"The big
difference is that we are a defensive alliance," NATO Secretary-General
Jens Stoltenberg told a member of Russia 's parliament. "You send
troops into other countries."
The Russian,
Konstantin Kosachev, flatly denied Russia
is using its regular troops in Ukraine .
He said the U.S.-led alliance talks a lot these days about the need to respect
international law and a country's borders and sovereignty, but that it had
bombed a sovereign nation, the former Yugoslavia , in 1999.
Stoltenberg and
Kosachev, who is the chairman of the international affairs committee of Russia 's
Federation Council, spoke at a panel discussion organized by the Brussels
Forum, an annual event sponsored by the German Marshall Fund think tank.
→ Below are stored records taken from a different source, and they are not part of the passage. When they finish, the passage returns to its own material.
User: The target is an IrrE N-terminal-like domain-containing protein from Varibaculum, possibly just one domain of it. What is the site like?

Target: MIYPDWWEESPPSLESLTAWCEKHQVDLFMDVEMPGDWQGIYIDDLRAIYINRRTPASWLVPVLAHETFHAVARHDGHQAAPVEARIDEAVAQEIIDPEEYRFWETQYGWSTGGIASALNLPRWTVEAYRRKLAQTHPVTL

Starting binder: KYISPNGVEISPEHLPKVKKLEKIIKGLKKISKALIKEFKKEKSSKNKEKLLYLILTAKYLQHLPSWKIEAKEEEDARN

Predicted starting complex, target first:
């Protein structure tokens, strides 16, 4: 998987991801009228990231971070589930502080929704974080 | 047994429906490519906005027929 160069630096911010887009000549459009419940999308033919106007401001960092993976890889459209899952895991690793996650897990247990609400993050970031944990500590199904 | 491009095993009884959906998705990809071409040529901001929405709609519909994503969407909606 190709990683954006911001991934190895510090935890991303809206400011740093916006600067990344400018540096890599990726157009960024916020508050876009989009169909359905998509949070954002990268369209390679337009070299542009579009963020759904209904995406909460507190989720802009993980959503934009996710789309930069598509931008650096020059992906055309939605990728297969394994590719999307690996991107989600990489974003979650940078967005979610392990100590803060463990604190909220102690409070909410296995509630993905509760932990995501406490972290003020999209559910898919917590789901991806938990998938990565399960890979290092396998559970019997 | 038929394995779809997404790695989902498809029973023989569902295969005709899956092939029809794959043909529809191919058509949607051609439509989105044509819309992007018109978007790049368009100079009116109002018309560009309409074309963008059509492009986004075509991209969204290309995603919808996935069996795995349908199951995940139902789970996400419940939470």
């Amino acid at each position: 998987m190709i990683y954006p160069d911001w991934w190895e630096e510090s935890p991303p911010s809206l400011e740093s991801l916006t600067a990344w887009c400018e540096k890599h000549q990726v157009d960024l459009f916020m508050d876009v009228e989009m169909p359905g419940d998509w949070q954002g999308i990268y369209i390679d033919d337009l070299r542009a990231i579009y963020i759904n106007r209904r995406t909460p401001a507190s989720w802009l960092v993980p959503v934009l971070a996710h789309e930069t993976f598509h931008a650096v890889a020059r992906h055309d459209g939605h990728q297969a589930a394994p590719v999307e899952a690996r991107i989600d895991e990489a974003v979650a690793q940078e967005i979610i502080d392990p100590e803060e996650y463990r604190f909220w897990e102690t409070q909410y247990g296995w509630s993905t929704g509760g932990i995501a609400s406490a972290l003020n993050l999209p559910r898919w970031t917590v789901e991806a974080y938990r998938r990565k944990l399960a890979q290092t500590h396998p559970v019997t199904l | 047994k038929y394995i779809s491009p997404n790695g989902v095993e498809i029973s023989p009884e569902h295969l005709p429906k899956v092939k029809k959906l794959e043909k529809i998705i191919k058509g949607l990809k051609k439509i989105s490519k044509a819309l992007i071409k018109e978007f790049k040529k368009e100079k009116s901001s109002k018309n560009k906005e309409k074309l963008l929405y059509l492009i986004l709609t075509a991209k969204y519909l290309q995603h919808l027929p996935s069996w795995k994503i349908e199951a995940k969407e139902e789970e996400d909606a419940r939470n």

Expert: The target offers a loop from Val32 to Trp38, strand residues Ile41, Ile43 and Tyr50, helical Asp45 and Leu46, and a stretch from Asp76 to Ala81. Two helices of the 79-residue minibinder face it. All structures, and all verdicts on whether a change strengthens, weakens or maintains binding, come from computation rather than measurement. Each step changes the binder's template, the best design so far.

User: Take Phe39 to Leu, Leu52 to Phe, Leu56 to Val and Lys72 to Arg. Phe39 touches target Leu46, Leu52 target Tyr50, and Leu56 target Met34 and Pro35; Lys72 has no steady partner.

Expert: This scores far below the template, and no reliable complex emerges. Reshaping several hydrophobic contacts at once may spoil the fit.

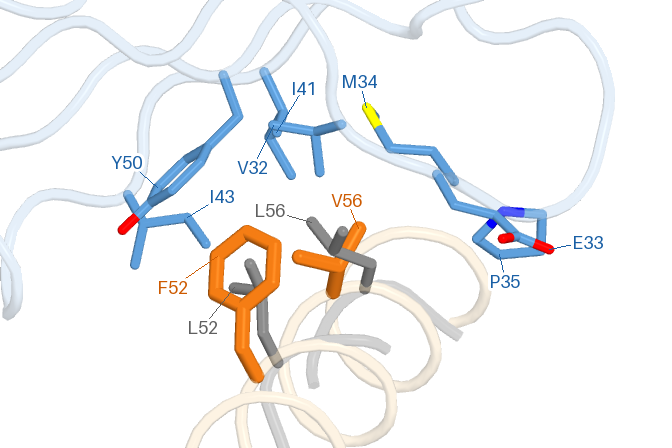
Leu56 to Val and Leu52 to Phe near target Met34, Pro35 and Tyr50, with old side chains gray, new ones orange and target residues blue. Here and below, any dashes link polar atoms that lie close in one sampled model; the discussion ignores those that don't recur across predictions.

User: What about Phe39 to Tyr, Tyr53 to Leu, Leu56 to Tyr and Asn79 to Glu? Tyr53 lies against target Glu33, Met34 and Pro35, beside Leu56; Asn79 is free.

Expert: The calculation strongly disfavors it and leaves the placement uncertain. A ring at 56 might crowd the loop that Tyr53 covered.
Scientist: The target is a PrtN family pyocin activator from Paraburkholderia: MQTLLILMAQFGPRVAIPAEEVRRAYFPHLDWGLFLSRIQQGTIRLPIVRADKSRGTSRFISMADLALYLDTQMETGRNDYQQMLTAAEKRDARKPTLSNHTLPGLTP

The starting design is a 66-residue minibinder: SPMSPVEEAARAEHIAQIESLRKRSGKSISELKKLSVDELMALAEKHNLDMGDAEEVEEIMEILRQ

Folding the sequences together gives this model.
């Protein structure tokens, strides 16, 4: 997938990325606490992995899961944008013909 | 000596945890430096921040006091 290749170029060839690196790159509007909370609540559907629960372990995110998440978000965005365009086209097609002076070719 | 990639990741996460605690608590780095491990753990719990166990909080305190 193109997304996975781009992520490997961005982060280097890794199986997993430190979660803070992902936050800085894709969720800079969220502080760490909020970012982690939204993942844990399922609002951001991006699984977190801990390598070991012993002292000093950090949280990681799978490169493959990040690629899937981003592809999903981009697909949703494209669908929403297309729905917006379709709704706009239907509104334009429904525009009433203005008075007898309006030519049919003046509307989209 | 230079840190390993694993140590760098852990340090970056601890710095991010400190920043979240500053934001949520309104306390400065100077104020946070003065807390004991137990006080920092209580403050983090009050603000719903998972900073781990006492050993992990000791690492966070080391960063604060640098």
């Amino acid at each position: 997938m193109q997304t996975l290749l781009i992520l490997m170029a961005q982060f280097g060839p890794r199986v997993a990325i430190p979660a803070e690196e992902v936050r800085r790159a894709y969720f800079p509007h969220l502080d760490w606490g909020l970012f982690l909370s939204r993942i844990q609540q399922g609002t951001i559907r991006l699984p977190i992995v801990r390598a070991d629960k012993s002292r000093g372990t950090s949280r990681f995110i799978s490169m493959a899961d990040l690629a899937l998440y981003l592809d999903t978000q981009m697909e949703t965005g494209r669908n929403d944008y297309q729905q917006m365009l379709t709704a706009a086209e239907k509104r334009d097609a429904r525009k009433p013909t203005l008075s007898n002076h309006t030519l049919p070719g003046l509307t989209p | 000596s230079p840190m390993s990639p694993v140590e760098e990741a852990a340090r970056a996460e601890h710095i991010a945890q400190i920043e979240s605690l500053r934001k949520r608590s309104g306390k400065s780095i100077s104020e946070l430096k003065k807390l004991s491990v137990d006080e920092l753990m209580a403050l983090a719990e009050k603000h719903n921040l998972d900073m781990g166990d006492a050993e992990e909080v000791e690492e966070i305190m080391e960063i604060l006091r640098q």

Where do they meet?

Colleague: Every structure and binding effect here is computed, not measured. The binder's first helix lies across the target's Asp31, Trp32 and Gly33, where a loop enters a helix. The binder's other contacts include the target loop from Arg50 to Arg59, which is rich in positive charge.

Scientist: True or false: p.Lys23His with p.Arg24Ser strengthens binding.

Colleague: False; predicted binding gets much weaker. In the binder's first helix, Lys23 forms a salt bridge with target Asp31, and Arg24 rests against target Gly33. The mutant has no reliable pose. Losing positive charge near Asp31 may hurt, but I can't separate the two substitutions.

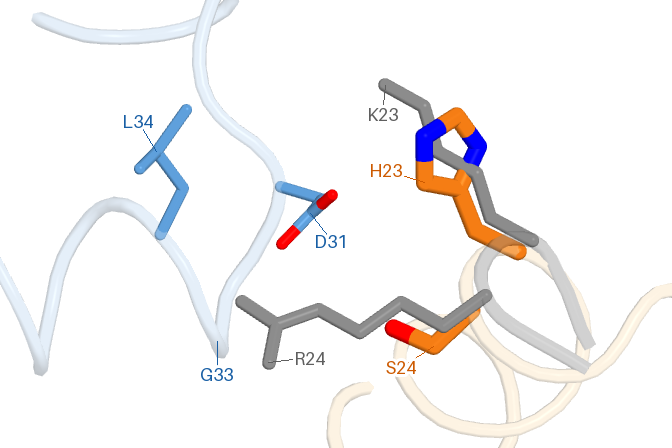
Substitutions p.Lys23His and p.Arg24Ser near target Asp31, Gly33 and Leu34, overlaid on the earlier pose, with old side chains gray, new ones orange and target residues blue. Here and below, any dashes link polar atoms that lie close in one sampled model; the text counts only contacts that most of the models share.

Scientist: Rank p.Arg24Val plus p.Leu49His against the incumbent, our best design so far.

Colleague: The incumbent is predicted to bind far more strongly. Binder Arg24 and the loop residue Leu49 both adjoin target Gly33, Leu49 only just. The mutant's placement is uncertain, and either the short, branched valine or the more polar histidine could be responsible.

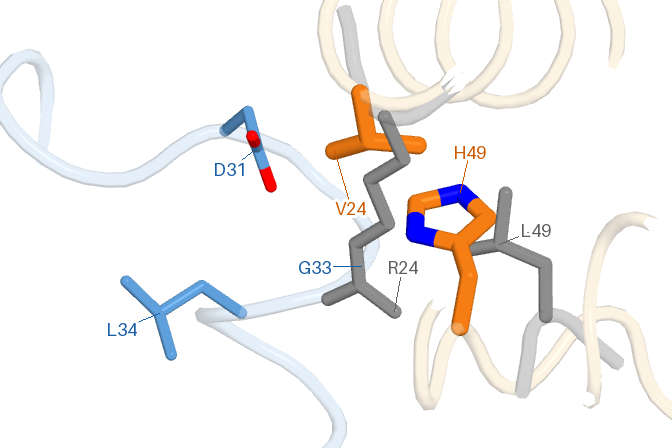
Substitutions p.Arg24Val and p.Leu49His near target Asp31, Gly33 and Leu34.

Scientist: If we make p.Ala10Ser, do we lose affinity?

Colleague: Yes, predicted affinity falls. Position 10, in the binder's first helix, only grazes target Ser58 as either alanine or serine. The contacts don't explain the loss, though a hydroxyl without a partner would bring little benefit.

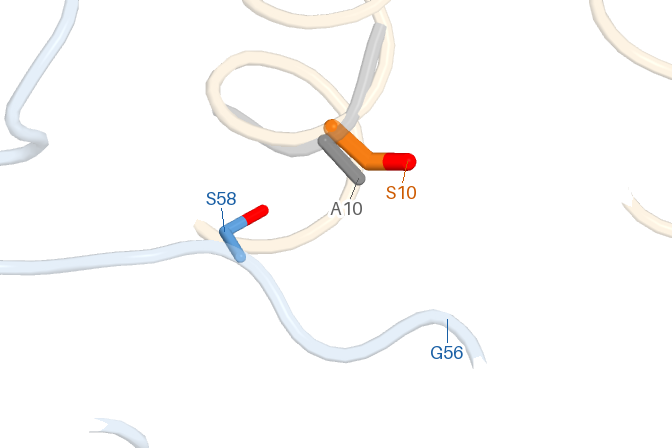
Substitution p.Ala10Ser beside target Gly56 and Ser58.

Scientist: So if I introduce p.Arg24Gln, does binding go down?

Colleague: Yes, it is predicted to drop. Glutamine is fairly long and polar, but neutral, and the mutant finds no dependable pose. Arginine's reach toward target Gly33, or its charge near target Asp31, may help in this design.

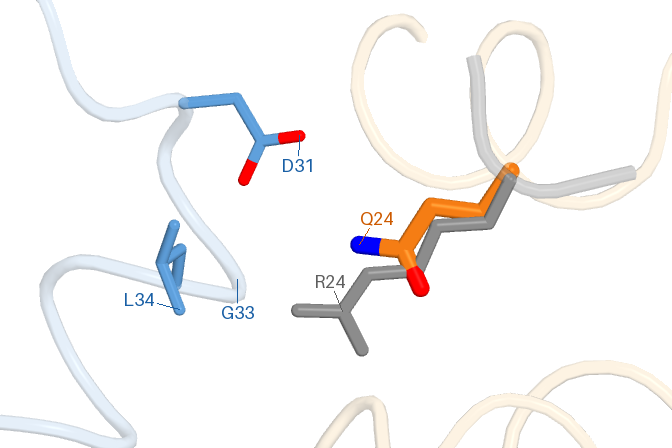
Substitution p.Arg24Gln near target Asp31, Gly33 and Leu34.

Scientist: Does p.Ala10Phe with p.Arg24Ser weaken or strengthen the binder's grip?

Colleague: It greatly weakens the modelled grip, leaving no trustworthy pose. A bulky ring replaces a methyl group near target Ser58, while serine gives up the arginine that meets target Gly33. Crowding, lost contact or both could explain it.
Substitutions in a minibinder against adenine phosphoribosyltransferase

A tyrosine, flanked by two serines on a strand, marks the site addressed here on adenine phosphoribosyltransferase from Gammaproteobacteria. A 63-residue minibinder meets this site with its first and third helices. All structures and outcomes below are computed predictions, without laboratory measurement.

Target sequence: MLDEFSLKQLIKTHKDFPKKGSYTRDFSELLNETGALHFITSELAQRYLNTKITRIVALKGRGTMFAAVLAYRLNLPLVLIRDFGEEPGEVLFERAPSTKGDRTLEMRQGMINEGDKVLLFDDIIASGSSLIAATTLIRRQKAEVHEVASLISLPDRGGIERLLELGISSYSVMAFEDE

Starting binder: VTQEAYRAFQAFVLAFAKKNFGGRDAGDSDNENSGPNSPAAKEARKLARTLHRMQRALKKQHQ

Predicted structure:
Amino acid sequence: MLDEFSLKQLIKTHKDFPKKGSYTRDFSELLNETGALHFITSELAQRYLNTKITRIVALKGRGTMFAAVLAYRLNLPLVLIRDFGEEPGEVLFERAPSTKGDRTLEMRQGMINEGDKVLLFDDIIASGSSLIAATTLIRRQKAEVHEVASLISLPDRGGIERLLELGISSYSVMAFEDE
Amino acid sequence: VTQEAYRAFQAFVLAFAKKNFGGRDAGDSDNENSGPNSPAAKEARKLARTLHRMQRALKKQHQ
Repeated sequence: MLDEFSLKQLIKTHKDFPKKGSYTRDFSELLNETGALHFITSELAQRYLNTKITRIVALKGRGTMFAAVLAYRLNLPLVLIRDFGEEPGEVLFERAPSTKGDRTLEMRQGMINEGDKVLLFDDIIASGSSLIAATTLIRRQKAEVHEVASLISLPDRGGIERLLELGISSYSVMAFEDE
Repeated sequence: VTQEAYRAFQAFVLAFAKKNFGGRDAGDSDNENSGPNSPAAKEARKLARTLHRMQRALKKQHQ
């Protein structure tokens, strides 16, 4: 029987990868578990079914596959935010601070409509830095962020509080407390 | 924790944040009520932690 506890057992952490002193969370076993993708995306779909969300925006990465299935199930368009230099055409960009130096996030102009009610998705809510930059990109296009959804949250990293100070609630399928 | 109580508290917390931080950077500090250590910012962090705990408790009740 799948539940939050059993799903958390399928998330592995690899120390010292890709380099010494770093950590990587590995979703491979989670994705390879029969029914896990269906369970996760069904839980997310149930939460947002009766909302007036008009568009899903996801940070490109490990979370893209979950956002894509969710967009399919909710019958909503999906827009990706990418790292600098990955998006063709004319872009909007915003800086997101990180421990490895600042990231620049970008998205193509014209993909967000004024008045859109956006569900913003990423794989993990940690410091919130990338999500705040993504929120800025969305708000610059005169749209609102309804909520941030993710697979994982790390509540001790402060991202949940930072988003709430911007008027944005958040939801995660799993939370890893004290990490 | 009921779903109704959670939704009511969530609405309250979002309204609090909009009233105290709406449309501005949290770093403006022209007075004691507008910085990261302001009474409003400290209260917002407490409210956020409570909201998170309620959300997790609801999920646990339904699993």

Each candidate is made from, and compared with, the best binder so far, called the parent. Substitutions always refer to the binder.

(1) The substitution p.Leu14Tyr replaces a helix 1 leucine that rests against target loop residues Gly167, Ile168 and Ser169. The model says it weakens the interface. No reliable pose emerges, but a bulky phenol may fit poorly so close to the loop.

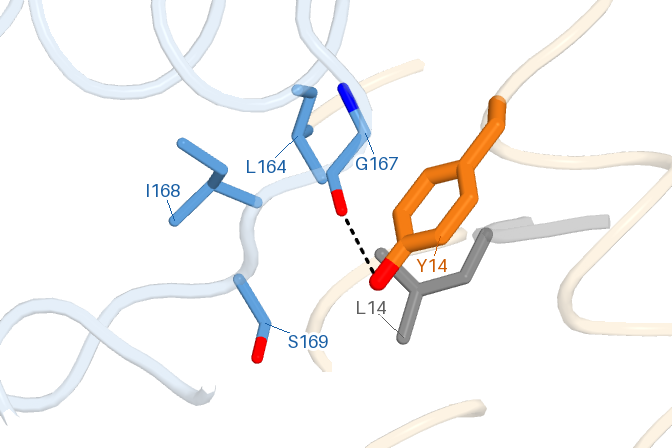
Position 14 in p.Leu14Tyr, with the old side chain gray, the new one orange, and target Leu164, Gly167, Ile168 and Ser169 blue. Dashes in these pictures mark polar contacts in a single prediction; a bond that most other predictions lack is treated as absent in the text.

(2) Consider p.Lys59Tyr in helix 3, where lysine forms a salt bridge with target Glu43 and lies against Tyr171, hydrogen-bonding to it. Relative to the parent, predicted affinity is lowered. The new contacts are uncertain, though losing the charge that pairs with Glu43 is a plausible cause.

The
discussion, in which U.S. Assistant Secretary of State Victoria Nuland and the
European Union's foreign affairs chief, Federica Mogherini, also took part,
provided repeated and stark evidence of how deep the divide between Russia and the
West has become.
At one point,
Mogherini said the exchanges seemed to her to come from another century.
When the discussion
turned to the growing threat of cyber-attacks being used to undermine a
country's economy or security, a tactic of hybrid warfare that many Western
sources suspect the Russians of engaging in, Kosachev asked Stoltenberg
point-blank if NATO would bomb a country it held responsible for such an
assault.
Nuland jumped in,
asking the Russian lawmaker if he was posing a "planning question."
Stoltenberg gave a
deliberately murky answer.
"We will do
what's necessary to do to protect all allies," he said. "But I'm not
going to tell you exactly how I'm going to do that...that's the main message."